In the listing below, find the line that contains "The target is an" and the line that contains "Predicted starting complex, target". Quote both and every line between them, exactly, and nothing more.

** DATA FOR THIS EXERCISE follows **

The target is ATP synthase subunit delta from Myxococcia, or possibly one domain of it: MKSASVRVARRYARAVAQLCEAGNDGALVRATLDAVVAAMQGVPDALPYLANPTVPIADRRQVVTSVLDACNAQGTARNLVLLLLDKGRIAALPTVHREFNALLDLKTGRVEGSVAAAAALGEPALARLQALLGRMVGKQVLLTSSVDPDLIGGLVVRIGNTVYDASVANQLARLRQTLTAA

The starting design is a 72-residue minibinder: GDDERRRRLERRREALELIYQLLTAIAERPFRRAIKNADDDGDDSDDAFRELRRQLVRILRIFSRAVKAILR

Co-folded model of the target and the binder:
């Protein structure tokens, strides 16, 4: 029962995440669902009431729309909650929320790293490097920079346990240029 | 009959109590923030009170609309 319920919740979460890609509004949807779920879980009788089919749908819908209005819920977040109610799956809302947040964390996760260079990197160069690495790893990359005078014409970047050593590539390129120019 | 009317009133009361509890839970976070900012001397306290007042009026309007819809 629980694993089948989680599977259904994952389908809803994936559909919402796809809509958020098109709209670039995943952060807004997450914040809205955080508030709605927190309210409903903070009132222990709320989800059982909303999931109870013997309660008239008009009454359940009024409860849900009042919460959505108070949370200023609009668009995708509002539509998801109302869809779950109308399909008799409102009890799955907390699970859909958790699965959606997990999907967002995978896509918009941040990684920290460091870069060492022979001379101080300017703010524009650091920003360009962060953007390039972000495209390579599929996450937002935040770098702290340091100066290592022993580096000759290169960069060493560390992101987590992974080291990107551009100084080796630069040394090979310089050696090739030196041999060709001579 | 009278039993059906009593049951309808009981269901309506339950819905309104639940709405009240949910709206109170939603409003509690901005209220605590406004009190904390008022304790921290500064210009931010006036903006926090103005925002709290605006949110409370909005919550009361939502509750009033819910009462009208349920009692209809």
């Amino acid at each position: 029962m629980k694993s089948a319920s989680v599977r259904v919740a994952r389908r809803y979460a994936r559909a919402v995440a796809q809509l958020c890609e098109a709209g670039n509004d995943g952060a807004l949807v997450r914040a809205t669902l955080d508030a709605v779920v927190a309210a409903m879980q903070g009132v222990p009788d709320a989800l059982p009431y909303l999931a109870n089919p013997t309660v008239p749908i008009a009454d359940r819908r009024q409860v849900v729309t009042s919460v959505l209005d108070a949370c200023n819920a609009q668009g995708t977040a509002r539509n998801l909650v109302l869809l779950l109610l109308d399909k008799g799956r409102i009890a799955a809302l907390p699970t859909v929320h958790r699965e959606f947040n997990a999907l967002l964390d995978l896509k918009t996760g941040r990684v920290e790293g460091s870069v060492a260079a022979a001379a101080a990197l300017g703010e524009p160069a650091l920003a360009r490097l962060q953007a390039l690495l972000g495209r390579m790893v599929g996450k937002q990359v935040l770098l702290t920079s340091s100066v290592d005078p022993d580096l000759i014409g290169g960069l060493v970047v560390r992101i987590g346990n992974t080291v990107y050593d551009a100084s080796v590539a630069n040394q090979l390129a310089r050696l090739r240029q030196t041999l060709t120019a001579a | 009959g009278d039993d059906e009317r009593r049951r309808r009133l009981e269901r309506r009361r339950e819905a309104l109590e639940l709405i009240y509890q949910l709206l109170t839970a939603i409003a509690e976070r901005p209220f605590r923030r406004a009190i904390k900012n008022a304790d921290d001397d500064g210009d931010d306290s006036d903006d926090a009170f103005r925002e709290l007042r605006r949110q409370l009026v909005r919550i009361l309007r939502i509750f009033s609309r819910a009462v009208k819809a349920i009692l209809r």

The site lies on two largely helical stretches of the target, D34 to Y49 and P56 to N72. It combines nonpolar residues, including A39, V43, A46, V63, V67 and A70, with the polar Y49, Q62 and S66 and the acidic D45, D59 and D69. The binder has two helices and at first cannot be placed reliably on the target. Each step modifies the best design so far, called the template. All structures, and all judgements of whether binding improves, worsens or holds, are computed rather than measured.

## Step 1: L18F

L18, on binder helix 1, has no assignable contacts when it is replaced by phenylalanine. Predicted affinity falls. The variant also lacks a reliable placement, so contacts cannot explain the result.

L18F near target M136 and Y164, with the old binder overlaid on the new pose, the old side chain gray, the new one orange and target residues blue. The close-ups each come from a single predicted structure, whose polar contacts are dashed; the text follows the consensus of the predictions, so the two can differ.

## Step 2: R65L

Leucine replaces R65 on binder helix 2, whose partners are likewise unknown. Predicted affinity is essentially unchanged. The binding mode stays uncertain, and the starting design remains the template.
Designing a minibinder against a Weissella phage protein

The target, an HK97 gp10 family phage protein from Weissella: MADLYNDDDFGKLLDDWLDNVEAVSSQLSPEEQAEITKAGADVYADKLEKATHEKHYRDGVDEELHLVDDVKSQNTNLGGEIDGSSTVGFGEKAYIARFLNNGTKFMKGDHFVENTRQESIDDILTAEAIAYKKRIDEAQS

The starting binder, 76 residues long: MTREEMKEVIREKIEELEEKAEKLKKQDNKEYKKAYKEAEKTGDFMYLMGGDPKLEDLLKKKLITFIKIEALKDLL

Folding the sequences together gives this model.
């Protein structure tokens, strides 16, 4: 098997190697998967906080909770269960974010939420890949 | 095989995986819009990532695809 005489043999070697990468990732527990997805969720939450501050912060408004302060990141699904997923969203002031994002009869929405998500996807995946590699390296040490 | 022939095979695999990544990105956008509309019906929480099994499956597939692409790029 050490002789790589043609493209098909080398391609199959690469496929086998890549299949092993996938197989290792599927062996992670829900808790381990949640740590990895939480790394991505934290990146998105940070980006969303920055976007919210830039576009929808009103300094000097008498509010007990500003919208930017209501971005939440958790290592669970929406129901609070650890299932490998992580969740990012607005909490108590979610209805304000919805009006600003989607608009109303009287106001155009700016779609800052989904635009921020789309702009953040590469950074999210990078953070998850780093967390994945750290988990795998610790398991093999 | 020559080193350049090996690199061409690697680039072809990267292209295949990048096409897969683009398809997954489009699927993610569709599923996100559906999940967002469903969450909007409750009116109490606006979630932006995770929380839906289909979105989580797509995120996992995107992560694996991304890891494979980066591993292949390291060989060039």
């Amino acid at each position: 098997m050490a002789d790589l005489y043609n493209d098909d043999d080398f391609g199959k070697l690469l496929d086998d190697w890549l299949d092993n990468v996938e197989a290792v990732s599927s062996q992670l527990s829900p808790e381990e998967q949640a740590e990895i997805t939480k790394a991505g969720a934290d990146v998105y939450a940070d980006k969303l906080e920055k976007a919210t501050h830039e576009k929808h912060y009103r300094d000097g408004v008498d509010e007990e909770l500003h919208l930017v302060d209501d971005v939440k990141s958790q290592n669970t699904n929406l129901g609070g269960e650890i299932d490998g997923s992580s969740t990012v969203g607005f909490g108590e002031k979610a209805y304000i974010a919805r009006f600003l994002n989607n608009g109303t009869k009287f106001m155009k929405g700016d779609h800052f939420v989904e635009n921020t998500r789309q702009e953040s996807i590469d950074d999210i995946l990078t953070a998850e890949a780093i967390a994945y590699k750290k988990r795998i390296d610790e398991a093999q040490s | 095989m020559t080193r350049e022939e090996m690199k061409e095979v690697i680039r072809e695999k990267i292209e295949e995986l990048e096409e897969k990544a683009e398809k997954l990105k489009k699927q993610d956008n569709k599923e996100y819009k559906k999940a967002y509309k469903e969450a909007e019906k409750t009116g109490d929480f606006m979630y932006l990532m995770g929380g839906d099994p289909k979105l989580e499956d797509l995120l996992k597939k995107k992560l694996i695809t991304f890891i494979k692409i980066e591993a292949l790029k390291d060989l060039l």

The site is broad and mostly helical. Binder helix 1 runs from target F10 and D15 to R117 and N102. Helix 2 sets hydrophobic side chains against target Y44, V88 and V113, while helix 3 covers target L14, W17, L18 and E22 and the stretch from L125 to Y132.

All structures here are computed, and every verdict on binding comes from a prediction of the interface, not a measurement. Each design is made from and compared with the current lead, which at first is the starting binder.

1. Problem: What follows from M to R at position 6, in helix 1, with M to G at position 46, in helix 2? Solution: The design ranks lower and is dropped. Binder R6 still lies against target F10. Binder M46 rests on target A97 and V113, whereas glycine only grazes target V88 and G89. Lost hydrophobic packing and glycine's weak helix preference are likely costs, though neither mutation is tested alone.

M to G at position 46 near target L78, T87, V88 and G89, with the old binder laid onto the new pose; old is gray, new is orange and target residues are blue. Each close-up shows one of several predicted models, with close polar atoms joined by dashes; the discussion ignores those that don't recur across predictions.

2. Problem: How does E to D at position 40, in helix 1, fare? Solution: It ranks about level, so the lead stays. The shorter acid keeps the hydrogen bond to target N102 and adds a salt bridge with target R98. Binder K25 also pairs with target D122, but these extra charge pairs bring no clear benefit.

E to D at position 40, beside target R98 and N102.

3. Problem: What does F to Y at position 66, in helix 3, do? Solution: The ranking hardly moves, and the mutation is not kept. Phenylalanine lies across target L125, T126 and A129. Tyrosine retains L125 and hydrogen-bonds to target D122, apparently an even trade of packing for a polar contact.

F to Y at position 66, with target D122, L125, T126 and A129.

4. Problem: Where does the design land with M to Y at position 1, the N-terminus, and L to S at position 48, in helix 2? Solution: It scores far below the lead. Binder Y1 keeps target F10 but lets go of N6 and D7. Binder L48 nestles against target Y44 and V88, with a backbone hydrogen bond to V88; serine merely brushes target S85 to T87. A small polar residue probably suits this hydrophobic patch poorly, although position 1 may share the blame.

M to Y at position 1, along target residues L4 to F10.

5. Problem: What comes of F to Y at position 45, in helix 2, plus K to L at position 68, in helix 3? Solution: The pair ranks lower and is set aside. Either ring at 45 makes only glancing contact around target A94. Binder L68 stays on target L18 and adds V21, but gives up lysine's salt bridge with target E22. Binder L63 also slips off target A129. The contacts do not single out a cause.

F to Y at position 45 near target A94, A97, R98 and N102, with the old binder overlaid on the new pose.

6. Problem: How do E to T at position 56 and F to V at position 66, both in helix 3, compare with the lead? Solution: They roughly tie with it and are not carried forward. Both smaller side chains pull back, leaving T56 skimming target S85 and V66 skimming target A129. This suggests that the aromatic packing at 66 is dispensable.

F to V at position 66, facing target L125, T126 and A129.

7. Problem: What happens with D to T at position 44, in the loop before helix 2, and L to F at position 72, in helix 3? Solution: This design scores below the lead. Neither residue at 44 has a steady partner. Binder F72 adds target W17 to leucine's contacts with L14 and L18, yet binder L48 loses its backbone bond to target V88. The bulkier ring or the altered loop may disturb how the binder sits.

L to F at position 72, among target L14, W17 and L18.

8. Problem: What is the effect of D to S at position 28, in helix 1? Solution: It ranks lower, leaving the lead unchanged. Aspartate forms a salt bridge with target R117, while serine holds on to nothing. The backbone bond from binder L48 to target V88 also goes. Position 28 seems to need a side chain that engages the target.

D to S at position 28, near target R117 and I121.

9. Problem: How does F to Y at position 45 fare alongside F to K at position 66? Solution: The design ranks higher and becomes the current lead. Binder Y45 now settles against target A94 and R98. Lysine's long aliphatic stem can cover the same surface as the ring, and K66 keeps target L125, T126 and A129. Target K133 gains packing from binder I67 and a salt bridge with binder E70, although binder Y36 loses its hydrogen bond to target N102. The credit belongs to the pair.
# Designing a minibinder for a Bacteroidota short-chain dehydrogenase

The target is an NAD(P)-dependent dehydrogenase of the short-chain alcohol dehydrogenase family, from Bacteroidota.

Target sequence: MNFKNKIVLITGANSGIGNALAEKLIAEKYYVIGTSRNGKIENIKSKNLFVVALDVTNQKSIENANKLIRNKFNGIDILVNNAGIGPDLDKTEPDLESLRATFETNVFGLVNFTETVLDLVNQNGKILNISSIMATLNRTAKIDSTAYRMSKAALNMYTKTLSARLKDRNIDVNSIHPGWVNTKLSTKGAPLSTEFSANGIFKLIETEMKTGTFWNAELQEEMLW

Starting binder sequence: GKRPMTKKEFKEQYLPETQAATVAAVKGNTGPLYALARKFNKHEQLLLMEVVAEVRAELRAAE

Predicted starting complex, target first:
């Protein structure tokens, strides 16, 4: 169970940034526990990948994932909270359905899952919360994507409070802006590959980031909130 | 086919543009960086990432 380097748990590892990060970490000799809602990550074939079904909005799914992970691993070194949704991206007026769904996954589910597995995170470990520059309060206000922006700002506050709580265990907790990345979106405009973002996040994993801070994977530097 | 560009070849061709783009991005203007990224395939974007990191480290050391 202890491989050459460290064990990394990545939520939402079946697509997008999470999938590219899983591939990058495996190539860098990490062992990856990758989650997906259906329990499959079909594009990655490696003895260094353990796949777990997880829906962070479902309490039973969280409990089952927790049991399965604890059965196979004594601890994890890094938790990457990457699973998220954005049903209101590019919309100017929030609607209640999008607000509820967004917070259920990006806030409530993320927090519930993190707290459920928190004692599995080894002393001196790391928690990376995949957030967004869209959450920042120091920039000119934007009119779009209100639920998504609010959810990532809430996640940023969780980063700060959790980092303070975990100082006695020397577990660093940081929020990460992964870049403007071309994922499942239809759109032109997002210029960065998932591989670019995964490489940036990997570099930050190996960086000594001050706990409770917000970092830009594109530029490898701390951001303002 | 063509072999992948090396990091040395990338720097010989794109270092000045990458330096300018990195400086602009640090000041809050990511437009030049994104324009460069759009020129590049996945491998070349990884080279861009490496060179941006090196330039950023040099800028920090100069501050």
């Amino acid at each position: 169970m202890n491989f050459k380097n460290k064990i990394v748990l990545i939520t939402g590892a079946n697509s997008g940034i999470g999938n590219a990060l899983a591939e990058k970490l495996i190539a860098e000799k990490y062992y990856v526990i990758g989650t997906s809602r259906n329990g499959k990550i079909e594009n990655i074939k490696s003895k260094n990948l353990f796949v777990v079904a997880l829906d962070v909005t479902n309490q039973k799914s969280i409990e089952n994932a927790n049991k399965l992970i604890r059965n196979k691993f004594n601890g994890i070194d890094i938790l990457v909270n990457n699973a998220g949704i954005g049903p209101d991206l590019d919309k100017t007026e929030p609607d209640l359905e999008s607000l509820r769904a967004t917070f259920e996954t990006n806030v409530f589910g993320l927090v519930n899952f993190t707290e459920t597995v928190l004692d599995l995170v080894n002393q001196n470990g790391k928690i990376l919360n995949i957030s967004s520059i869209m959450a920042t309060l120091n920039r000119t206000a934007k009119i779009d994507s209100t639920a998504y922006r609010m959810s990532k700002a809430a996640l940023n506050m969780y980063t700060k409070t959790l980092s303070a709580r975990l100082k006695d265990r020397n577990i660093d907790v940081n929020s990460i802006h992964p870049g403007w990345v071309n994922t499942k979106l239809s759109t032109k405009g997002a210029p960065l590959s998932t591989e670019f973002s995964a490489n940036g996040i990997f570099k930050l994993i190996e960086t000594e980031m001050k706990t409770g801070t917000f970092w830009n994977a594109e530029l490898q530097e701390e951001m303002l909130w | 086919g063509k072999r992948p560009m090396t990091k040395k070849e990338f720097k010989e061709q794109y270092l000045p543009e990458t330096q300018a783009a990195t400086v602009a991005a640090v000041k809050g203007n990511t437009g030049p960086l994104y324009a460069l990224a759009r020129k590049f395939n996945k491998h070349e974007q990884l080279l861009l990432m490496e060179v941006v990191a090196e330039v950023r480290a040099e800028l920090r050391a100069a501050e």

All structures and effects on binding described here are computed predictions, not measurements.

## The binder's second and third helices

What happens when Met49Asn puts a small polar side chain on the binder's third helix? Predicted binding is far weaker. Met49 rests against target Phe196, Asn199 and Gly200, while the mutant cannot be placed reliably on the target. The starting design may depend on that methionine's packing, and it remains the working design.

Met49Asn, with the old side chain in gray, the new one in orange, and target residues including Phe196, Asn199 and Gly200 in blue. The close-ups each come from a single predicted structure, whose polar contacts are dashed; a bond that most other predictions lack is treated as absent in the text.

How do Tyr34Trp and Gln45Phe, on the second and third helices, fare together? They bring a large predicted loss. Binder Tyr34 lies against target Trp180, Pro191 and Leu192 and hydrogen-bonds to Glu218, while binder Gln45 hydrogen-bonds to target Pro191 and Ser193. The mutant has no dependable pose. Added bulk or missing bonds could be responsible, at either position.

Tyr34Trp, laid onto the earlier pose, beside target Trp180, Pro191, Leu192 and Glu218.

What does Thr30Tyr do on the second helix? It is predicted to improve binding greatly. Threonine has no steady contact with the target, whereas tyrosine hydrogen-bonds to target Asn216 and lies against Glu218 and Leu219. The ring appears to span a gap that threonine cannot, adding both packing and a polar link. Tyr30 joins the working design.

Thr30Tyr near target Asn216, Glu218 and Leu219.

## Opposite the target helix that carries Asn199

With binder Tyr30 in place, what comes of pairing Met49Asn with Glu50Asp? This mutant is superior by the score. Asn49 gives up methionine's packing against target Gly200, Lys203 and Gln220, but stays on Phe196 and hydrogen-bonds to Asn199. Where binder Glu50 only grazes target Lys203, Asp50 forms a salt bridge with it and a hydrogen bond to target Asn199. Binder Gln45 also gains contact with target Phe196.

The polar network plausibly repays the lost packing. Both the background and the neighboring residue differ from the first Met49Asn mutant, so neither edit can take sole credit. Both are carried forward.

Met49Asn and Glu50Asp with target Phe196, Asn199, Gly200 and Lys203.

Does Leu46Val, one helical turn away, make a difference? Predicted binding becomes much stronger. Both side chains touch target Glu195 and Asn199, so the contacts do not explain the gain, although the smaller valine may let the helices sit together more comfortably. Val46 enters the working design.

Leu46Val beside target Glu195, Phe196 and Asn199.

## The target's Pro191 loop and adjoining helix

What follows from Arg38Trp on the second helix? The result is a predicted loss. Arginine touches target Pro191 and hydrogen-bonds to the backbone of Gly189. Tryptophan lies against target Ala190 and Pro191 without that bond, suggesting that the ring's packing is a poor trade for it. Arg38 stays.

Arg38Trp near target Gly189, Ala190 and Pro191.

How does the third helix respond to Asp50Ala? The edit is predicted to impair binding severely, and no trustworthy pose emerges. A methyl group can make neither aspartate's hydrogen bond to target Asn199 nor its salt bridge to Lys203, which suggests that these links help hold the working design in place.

** End of DATA FOR THIS EXERCISE **

COMPLETED EXERCISE
The target is an NAD(P)-dependent dehydrogenase of the short-chain alcohol dehydrogenase family, from Bacteroidota.

Target sequence: MNFKNKIVLITGANSGIGNALAEKLIAEKYYVIGTSRNGKIENIKSKNLFVVALDVTNQKSIENANKLIRNKFNGIDILVNNAGIGPDLDKTEPDLESLRATFETNVFGLVNFTETVLDLVNQNGKILNISSIMATLNRTAKIDSTAYRMSKAALNMYTKTLSARLKDRNIDVNSIHPGWVNTKLSTKGAPLSTEFSANGIFKLIETEMKTGTFWNAELQEEMLW

Starting binder sequence: GKRPMTKKEFKEQYLPETQAATVAAVKGNTGPLYALARKFNKHEQLLLMEVVAEVRAELRAAE

Predicted starting complex, target first:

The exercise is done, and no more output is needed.